(Records drawn from a dataset)
*** Block opens ***

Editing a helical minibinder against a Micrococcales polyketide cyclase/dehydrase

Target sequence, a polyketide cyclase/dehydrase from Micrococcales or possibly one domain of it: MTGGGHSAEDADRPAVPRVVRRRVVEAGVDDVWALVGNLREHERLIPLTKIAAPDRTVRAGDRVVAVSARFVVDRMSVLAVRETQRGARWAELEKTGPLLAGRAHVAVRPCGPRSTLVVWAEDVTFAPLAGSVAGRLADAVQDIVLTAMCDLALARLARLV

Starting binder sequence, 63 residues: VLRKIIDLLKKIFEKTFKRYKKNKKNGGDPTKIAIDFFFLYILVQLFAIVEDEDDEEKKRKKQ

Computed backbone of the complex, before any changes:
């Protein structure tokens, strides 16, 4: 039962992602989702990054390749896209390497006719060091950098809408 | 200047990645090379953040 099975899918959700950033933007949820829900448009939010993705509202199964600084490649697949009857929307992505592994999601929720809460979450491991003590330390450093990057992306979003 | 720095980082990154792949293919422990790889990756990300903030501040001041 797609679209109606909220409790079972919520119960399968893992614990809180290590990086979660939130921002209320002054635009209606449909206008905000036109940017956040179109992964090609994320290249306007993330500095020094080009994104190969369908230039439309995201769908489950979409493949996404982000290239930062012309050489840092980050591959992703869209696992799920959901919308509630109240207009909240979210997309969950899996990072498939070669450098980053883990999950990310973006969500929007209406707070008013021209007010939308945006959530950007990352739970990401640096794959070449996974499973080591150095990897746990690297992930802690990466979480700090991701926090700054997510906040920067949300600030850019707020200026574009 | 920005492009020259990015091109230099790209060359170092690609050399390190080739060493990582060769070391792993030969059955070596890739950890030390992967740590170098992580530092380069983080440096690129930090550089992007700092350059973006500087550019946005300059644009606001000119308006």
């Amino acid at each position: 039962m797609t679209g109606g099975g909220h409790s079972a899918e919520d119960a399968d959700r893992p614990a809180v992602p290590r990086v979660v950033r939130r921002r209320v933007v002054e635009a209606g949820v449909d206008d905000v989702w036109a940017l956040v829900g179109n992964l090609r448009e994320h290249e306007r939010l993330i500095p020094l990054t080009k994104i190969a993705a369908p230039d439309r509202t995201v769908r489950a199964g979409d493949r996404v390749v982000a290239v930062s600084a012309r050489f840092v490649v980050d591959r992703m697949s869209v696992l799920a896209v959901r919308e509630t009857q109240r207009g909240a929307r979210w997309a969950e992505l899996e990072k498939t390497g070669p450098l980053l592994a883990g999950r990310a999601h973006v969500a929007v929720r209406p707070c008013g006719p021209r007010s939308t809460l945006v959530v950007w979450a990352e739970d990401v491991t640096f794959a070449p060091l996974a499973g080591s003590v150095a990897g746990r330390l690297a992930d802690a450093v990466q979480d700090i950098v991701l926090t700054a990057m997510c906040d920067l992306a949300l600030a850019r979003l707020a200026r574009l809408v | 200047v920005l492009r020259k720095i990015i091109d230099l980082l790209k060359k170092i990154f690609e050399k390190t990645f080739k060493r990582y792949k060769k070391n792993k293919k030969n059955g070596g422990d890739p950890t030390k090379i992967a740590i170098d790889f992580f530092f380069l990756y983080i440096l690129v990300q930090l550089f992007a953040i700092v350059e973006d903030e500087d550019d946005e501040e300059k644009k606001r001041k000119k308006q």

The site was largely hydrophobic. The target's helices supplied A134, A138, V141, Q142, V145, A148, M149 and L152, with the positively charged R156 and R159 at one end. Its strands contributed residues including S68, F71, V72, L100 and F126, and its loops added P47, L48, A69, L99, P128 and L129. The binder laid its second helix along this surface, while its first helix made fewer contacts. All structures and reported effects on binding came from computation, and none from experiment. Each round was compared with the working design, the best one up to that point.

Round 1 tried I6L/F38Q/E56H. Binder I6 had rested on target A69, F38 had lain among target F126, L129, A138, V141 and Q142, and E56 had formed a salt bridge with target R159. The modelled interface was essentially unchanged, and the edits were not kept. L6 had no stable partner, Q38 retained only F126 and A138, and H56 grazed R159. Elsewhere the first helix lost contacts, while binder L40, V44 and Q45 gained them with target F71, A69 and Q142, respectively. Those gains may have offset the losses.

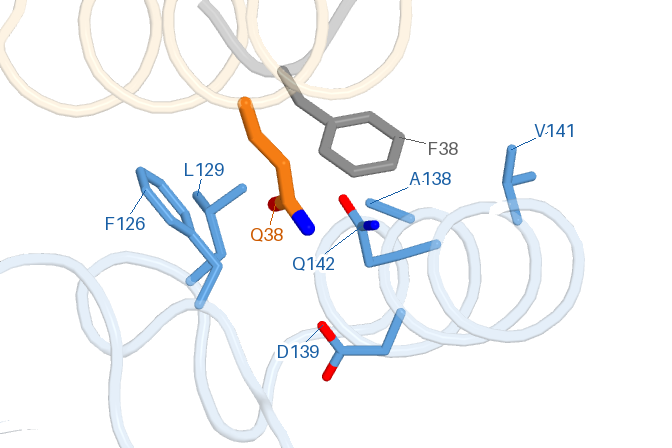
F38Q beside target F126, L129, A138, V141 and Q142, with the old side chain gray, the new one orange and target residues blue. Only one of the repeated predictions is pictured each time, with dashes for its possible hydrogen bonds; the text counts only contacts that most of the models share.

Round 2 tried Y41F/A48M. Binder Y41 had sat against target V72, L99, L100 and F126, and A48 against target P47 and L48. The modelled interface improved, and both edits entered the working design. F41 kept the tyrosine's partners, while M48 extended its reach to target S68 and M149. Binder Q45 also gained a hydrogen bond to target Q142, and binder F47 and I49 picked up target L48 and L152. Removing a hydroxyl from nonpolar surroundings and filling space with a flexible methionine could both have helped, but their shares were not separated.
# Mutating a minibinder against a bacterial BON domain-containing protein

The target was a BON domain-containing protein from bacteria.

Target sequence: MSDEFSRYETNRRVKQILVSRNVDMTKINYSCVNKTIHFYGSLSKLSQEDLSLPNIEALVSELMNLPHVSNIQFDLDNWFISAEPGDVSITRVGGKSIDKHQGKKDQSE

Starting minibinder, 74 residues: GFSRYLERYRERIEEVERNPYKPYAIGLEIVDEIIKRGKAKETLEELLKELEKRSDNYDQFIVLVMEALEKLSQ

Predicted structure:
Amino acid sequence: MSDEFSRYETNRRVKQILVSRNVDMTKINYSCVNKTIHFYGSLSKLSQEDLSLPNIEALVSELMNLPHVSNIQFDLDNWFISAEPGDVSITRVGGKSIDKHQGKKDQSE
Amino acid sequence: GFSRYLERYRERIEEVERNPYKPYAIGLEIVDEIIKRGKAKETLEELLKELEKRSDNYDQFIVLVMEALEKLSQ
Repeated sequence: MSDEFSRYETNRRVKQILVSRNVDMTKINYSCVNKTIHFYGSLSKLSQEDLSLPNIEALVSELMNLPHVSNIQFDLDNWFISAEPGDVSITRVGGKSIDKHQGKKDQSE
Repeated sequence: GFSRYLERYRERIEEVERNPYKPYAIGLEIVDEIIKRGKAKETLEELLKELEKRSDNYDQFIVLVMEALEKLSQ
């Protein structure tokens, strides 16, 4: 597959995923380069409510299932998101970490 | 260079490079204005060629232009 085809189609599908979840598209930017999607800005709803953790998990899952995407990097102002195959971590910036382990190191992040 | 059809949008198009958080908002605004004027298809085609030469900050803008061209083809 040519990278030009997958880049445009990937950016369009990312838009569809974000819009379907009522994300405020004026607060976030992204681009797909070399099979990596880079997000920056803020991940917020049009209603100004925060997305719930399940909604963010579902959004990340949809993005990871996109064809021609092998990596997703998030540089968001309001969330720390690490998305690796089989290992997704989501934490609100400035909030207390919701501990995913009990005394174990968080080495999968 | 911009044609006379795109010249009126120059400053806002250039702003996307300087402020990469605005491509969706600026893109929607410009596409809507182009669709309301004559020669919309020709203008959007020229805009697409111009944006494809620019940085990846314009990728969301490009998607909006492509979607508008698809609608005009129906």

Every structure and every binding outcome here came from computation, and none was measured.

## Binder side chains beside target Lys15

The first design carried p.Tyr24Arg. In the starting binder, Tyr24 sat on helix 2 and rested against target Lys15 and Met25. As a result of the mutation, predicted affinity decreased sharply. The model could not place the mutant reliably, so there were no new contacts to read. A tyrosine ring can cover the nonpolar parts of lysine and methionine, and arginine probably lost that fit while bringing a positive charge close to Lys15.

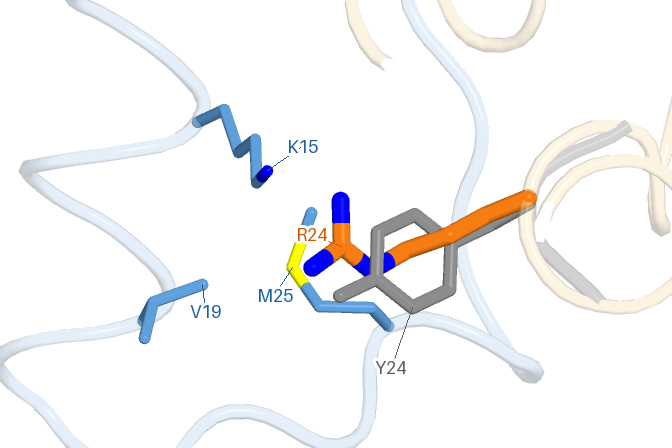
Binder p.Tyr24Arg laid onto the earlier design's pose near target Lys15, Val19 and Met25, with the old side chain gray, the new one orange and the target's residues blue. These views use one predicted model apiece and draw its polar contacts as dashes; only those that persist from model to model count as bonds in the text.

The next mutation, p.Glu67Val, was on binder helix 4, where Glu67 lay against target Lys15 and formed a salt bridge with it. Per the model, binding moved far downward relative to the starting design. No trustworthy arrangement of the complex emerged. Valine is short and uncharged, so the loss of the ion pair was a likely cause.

*** Block closes ***

> _Required work_
When a line of the records includes "beside", that line belongs in the answer.

> _Answer section_
F38Q beside target F126, L129, A138, V141 and Q142, with the old side chain gray, the new one orange and target residues blue. Only one of the repeated predictions is pictured each time, with dashes for its possible hydrogen bonds; the text counts only contacts that most of the models share.
## Binder side chains beside target Lys15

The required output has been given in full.